**Task instructions**. Copy exactly the lines of the data below, beginning with the line with "With leucine in" and ending with the line with "Leucine in place of Pro101, with". Pictures are to be omitted.
* * * * * * *
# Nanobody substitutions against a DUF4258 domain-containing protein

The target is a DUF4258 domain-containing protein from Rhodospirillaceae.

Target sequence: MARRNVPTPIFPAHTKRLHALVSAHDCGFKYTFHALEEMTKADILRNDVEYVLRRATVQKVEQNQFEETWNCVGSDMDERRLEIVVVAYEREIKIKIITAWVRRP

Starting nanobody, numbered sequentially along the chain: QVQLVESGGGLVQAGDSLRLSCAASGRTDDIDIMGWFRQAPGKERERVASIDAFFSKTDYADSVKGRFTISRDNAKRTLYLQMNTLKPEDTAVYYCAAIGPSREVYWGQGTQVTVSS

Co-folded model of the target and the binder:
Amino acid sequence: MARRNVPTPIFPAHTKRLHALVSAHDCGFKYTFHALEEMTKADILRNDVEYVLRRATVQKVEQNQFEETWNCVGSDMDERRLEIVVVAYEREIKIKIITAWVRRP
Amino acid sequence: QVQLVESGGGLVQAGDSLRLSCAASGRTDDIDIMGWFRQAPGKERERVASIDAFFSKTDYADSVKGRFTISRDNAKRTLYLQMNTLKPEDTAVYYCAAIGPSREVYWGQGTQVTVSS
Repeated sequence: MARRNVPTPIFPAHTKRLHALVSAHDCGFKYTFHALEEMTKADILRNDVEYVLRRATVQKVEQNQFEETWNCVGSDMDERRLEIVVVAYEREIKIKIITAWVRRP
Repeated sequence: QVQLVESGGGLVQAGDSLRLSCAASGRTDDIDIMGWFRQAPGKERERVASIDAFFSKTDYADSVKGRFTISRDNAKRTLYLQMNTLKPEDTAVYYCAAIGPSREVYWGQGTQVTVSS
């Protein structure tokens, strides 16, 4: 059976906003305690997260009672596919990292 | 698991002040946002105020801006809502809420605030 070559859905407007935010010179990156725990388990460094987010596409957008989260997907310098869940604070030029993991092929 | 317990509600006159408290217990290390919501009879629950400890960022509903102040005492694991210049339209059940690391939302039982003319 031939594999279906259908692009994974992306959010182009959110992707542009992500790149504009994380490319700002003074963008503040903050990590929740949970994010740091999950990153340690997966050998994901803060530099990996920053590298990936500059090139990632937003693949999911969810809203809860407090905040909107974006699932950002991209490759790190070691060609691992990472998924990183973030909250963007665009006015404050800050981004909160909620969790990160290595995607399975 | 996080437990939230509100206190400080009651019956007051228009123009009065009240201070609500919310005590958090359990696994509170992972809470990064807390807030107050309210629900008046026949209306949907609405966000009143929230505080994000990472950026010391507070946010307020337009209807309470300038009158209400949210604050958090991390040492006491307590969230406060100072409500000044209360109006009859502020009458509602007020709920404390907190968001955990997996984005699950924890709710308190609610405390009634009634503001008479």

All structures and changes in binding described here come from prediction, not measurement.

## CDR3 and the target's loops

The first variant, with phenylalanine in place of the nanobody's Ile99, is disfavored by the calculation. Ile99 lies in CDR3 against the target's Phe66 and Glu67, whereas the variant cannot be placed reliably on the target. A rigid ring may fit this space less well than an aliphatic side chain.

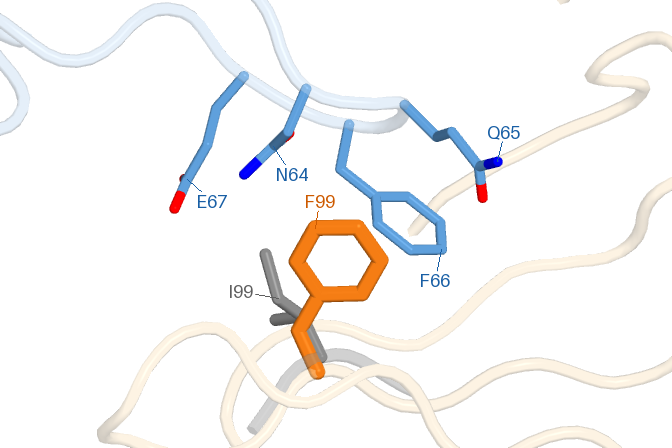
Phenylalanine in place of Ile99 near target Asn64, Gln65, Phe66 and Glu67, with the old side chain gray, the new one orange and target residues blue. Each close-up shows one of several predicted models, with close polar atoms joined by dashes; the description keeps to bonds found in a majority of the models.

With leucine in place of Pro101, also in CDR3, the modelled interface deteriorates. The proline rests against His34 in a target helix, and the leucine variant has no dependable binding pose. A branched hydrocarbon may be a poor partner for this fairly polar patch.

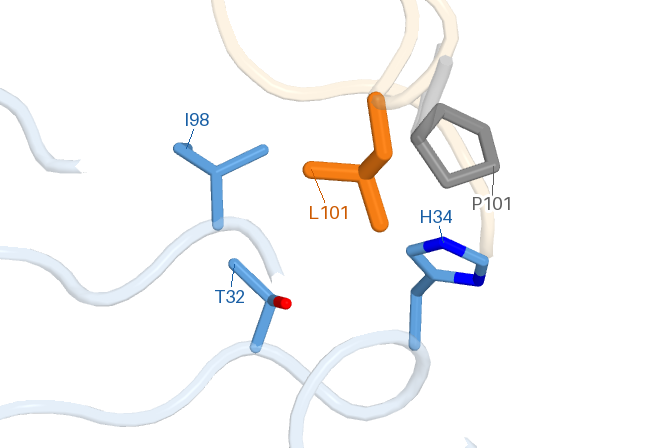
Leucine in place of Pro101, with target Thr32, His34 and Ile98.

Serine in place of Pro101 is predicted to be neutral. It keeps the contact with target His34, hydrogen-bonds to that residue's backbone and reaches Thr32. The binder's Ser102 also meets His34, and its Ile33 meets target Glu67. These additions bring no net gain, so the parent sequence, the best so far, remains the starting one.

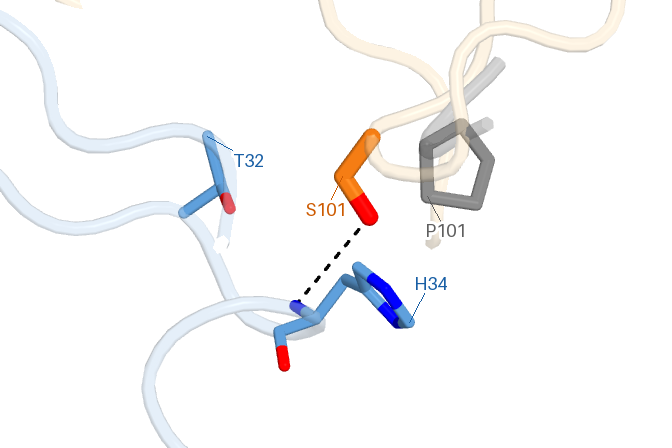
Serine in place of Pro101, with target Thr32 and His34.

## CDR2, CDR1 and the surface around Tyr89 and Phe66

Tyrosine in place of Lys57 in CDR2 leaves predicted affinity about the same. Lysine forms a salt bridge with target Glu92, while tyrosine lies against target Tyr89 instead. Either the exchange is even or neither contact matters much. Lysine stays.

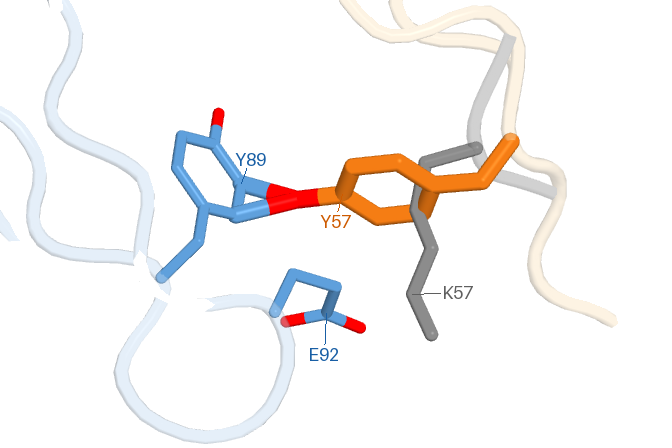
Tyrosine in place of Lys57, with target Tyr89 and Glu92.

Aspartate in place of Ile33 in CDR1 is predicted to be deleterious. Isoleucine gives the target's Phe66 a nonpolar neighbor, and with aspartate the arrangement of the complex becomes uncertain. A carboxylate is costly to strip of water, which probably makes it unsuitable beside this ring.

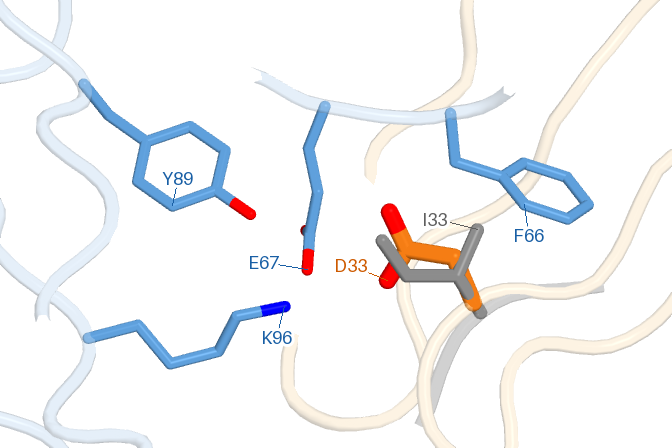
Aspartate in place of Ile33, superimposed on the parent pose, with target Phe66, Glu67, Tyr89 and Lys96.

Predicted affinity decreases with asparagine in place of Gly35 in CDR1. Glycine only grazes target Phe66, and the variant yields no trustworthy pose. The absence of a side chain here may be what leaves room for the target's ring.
* * * * * * *
**Answer space**.
With leucine in place of Pro101, also in CDR3, the modelled interface deteriorates. The proline rests against His34 in a target helix, and the leucine variant has no dependable binding pose. A branched hydrocarbon may be a poor partner for this fairly polar patch.

Leucine in place of Pro101, with target Thr32, His34 and Ile98.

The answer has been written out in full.